In other words, for most community colleges, a higher Pell ceiling wouldn’t mean a single dollar more for the colleges themselves.  But it might well mean a larger influx of low-income students, who would presumably be rewarded for forsaking more expensive options.  If you buy the argument about “undermatching” -- I’m not a fan, but some people are -- this policy should make it worse.

Over time, more expensive colleges would benefit doubly.  They’d get higher graduation rates from having a higher-income student body -- these things tend to correlate -- and as a result, the low-income they do attract would come with larger checks.  Meanwhile, the lower-cost colleges would absorb more high-risk students, without additional funding to pay for the supports that increase their chances of success.  The only way that community colleges would capture a gain from an increase in Pell grants would be to...wait for it...raise costs dramatically.  

If a low-cost school were to try to capture some of those gains in order to provide support, it would get dinged for a large percentage increase in cost.  Meanwhile, institutions that already cost much more could raise prices much more in absolute terms, since starting from a higher base means the percentages would be smaller.

Hmm.

In the world of the lowest-priced colleges, there’s a yawning gap between the money available to students and the money available to colleges.  That gap means that, say, increasing the maximum Pell grant does absolutely nothing to help a college improve.

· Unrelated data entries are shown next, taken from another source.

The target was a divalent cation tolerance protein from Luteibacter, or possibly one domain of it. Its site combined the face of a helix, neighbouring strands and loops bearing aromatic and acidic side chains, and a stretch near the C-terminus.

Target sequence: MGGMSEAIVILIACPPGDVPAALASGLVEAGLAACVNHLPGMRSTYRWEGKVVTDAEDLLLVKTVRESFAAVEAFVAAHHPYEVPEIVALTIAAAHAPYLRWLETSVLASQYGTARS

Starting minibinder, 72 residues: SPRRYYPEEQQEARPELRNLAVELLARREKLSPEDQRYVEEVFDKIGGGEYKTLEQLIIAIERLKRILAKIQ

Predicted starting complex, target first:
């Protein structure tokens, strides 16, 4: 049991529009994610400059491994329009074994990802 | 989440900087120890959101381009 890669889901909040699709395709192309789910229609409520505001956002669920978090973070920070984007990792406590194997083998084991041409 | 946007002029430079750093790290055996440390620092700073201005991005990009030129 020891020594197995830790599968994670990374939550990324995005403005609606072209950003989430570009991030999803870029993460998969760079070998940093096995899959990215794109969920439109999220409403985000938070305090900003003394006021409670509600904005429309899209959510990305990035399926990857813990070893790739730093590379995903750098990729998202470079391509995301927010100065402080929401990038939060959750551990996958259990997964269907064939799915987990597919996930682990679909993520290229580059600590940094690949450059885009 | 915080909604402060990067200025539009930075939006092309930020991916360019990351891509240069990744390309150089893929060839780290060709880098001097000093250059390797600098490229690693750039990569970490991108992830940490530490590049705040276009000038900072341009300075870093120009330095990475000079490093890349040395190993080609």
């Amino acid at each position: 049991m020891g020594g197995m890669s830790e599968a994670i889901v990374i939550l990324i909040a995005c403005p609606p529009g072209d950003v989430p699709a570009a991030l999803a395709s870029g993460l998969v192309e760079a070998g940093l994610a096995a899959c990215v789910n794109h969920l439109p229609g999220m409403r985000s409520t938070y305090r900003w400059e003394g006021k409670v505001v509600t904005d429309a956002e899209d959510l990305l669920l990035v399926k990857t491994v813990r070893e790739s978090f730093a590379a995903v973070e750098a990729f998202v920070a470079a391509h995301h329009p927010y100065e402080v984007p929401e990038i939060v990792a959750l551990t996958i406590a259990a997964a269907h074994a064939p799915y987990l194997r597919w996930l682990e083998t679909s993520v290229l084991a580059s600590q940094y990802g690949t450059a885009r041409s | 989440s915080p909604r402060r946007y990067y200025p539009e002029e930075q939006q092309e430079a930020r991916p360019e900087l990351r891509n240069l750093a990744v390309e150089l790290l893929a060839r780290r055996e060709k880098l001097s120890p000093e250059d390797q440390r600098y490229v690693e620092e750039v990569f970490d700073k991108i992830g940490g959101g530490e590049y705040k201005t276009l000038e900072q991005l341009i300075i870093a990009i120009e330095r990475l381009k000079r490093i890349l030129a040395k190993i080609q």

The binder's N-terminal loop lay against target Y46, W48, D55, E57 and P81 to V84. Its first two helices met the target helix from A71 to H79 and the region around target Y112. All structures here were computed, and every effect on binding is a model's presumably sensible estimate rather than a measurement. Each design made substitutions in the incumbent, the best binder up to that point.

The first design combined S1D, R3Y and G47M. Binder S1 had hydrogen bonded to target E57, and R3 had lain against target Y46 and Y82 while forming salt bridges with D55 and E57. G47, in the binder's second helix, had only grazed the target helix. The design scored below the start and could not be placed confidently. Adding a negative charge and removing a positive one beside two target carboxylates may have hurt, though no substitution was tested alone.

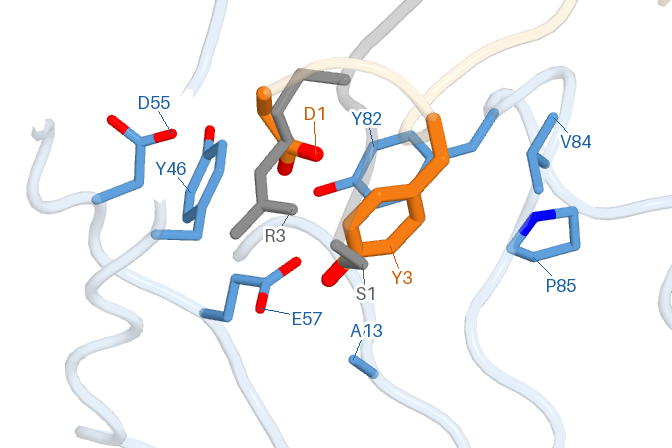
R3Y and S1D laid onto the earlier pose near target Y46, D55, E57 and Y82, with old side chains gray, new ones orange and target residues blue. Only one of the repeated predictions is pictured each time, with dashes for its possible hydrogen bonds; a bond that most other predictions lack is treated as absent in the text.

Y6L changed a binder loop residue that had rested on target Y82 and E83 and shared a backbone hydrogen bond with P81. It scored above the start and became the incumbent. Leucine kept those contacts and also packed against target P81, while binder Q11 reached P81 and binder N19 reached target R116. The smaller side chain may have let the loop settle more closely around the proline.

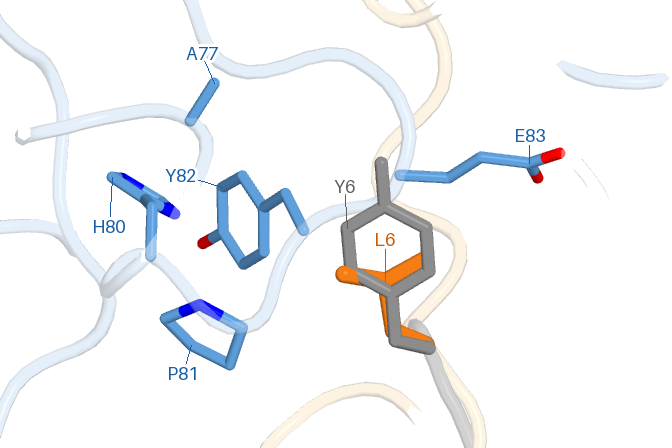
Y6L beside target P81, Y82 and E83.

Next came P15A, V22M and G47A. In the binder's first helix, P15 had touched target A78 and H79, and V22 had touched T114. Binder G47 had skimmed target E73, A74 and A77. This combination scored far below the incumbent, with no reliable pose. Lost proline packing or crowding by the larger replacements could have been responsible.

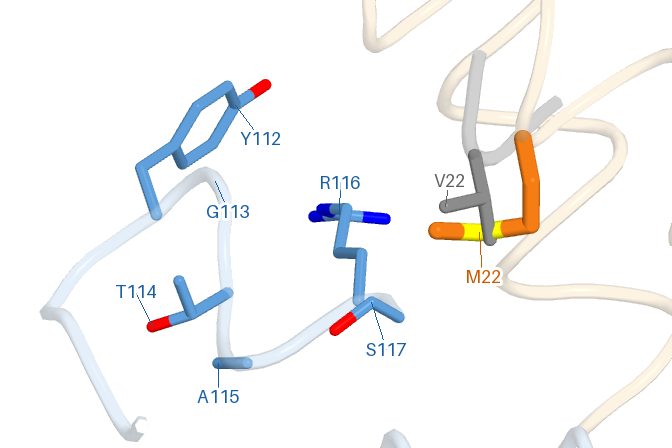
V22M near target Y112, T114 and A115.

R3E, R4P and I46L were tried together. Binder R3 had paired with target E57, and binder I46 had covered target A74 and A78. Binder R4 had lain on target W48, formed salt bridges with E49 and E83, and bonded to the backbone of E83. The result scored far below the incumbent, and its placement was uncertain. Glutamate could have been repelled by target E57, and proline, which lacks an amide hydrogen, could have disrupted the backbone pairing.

I’d also be concerned about regional differences.  In New England, community college graduation rates tend to be lower than in, say, the Dakotas.  That’s not a reflection of institutional performance; if it were, then presumably we’d see exceptions.  It’s a reflection of the other local options available for high-achieving students.  States with more robust four-year sectors tend to have lower two-year graduation rates, and vice versa.  That’s because the Honors high school grad in rural North Dakota is far likelier to attend a community college -- for lack of other options -- than the Honors grad in Boston, where options are thick on the ground.  How that reflects any given college’s “performance” eludes me.

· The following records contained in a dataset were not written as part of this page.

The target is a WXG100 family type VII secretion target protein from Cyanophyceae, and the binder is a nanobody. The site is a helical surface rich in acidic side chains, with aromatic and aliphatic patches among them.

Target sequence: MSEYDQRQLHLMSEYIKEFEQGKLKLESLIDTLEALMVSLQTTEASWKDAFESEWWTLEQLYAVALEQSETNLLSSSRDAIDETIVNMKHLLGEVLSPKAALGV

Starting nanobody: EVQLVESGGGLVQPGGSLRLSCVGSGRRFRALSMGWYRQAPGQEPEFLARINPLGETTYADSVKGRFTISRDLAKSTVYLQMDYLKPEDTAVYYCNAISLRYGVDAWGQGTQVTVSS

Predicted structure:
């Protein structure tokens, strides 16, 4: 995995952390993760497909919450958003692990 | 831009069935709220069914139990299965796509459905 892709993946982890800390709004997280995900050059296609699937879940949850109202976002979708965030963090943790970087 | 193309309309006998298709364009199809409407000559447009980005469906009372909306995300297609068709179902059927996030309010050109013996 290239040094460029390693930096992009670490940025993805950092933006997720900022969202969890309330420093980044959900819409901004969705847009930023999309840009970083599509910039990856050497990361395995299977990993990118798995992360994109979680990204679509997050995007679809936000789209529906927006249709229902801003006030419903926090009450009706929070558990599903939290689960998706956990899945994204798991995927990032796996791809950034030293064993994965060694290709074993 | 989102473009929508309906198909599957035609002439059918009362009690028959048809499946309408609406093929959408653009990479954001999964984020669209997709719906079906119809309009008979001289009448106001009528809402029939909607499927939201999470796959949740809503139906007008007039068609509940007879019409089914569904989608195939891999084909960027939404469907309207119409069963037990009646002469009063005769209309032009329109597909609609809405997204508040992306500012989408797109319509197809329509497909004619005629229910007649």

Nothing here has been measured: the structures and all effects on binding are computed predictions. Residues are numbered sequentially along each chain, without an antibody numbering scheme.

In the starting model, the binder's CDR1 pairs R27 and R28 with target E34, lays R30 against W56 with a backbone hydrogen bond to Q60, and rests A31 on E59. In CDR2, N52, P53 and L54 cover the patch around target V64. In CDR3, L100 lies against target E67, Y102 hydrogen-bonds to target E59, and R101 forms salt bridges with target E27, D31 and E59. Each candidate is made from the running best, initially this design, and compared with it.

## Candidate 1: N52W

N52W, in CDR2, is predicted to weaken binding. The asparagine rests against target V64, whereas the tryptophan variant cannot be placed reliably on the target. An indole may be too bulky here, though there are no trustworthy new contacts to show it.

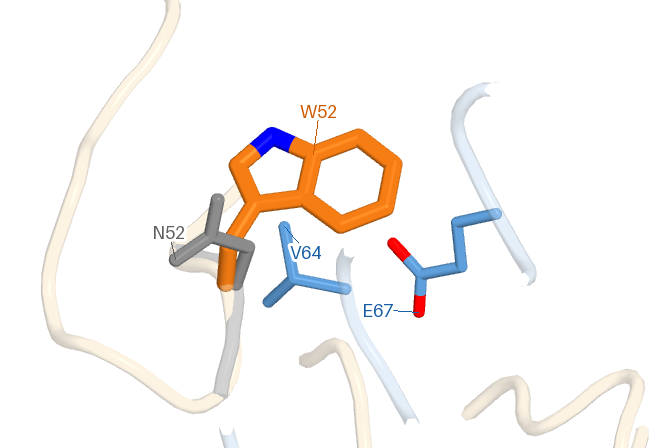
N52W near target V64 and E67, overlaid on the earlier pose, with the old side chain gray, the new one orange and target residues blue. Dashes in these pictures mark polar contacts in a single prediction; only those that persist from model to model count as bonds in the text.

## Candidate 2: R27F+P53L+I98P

I’d like to think that we wouldn’t base measures of something as important as higher education on dumber statistics than we use for baseball.  The sabermetric movement in baseball -- featured in the book and movie “Moneyball” -- has devised such measures as “expected wins” that a given player generates, or performance above or below “replacement level.”  But we haven’t really done that in higher ed, where the societal stakes are much higher.

Given how important this is, I’d like to see us develop a sabermetrics of higher ed.  Start with an “expected” graduation rate, say, based on the demographic profile of the students.  Colleges that do better than their demographics would suggest must be doing something right; colleges that underperform their demographics presumably have some work to do.  That way, we aren’t just conflating institutional performance with the economic class of the student body.

Of course, that would require recognizing the integrity of institutions as institutions, rather than as simple collections of individuals.  (That’s why I’m so impressed by College for America: it captures the reduced transaction costs of an institution, but also gets around Baumol’s cost disease with competencies.  That’s a powerful one-two punch.)  But that’s a much longer post.

Much of what the president outlined may be moot, absent Congressional approval.  This year the House is too busy with ritualistic votes on repealing Obamacare to deal with much else, and I don’t see this platform being any kind of exception.  As an indication of elite thinking, though, I saw real cause for optimism.  I just hope they’re fluent enough in the details not to do great, if unintended, damage.